Any suggestions on what to do next would be greatly appreciated.

Update-
Upon looking at the outlet again it was wired incorrectly when I reverted back to the original setup. I have corrected that issue but am still getting a breaker trip when the light switch is switched to the on position. I have inspected the wire in the outlet box and all look to be intact with no nicks to the wire shielding that I could see.

Best Answer

If I am reading the question right:

  • You tapped the switched supply of a half-switched receptacle to power a ceiling fan.

  • When your turned the breaker back on and turned the on the switch, the breaker tripped. (There had not been any such problem before you started.)

  • You then tried to put the wiring back the way it was before you started - as you put it, "reversed" your work - but the breaker still trips when you turn on the switch.

Obviously, you didn't put the wiring back quite the way it was before you started; something changed.

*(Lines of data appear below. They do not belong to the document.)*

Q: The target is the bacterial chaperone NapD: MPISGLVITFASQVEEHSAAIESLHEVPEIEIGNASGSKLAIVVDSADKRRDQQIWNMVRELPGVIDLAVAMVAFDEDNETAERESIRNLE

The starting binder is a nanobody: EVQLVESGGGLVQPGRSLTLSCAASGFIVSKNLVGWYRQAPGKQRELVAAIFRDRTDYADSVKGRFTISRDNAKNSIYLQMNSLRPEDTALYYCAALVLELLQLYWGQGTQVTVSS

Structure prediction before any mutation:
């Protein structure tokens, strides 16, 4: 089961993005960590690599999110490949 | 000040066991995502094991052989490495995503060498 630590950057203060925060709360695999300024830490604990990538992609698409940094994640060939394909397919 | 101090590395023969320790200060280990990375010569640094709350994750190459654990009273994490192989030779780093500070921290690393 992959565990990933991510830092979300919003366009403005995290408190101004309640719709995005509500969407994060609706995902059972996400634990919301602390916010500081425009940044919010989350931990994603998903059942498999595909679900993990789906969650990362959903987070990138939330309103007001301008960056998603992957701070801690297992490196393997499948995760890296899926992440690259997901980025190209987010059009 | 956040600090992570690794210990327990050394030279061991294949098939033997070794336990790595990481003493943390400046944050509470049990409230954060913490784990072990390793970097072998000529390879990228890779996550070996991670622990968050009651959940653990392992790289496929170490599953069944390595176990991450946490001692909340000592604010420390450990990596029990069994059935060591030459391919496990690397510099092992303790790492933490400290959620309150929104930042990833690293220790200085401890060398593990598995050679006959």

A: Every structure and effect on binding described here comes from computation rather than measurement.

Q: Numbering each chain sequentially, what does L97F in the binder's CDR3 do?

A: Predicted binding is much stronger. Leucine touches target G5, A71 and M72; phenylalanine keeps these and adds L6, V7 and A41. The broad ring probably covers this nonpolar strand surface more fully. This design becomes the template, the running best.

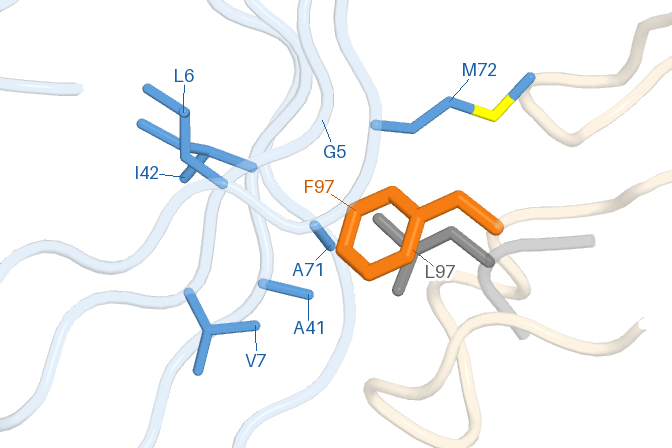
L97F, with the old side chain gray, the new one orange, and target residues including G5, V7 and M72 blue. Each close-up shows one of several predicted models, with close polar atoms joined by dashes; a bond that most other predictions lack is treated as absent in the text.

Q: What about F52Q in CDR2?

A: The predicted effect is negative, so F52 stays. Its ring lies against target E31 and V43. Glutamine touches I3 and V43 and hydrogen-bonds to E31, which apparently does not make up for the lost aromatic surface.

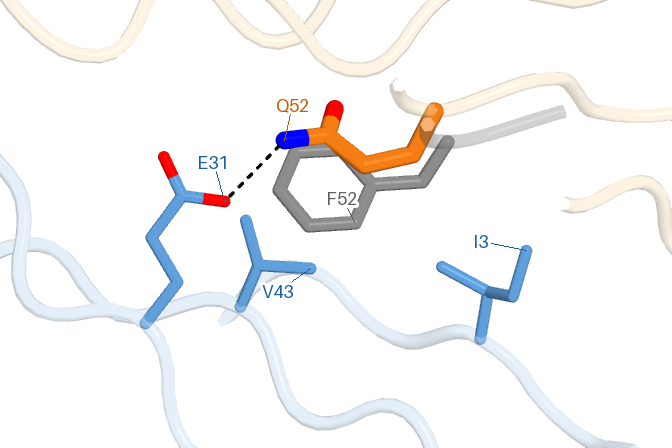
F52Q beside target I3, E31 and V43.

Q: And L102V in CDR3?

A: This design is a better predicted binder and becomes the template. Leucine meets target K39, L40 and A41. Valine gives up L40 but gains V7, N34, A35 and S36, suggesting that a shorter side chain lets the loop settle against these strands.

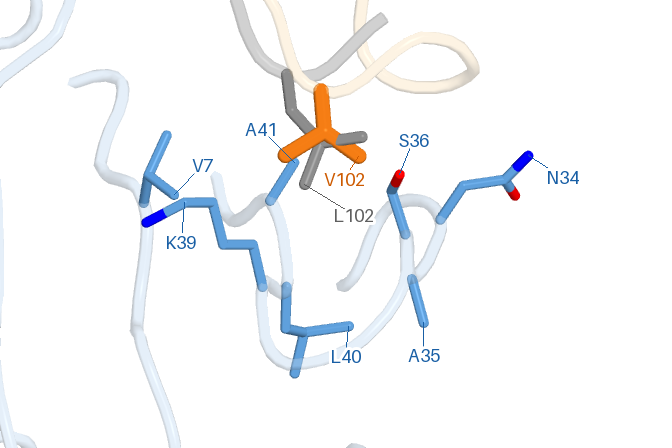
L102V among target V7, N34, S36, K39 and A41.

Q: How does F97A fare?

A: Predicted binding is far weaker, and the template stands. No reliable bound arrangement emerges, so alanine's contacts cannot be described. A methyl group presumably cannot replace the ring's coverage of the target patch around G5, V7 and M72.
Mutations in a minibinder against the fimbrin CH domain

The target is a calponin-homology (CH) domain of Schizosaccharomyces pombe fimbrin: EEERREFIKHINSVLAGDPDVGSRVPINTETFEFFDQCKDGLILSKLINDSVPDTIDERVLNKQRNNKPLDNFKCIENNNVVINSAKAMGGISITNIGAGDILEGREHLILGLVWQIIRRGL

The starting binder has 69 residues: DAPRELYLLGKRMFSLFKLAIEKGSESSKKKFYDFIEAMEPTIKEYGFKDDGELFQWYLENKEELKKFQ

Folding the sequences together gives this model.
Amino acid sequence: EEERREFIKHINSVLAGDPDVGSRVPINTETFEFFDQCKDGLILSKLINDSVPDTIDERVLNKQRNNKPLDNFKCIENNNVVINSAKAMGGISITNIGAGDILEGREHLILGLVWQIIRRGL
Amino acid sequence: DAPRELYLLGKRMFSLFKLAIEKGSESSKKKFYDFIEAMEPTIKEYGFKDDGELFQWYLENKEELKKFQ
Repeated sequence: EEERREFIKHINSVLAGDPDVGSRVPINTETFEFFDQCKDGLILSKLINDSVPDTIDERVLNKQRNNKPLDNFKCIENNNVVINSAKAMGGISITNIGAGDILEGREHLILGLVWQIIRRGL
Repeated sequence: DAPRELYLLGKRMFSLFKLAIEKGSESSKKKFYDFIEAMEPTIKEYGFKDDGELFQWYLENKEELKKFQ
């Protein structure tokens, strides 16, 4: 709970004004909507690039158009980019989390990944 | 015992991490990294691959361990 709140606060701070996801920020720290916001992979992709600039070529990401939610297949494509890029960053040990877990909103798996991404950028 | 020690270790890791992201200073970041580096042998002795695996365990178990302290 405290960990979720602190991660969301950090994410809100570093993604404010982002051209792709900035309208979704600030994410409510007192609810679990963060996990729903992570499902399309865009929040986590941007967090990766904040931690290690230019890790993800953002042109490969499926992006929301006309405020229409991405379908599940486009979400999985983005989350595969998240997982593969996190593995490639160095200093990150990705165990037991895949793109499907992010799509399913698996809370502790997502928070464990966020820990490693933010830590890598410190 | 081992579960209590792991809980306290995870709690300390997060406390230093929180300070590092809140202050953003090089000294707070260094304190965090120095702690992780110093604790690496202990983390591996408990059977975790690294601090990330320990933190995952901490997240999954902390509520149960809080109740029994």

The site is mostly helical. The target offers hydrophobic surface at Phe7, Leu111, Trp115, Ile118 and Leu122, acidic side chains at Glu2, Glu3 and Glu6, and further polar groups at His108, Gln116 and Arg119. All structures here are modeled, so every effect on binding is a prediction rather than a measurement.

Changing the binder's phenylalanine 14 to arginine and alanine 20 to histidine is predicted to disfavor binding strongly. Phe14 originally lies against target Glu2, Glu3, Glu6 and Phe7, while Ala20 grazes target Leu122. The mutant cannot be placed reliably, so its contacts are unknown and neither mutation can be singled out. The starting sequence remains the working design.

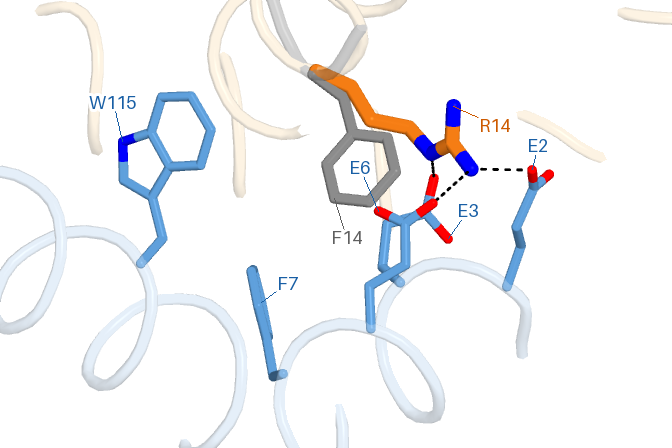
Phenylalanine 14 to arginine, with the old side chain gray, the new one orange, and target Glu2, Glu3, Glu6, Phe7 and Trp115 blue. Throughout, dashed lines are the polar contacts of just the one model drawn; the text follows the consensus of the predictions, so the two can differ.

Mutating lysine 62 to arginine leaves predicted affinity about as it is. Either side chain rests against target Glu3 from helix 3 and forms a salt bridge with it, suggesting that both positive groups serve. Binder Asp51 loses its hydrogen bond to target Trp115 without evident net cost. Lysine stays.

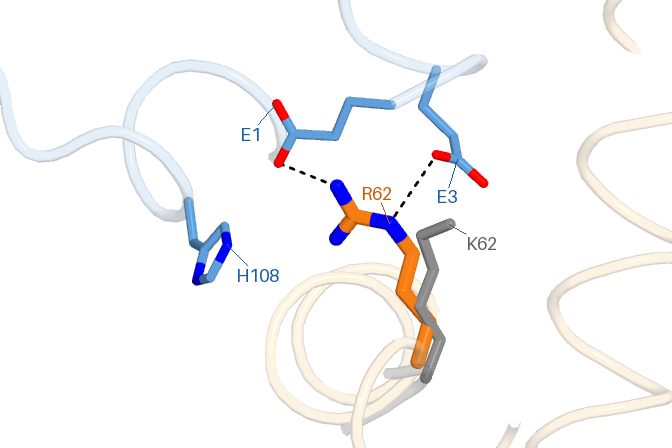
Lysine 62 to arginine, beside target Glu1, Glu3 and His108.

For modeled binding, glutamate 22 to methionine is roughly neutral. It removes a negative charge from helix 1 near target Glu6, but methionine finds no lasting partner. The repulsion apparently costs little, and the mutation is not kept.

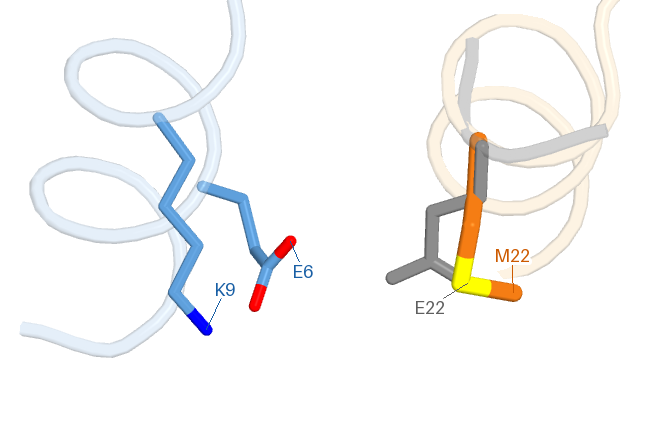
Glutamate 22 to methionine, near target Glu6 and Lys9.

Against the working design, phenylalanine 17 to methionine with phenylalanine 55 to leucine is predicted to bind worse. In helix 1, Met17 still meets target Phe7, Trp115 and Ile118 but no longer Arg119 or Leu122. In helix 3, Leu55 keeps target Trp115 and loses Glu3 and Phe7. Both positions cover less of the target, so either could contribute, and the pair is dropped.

These are just guesses.

Since the breaker trips when you close the switch, it's likely the problem is with the red wire, the switched hot.

  • You may have put the box together so that a ground wire is touching a switched hot terminal - the one with the red wire on it. Try wrapping the receptacle with tape so the terminals are not exposed, and carefully fold the bare ground wires to the back of the box.

  • There may be a nick in the insulation of the red wire that's coming in contact with a ground somewhere - inspect the red wire carefully.

  • Maybe you miswired the receptacle with the red wire on the neutral side, so when switched on, it makes a dead short. (Presumes the tab on the neutral side of the receptacles is not removed.)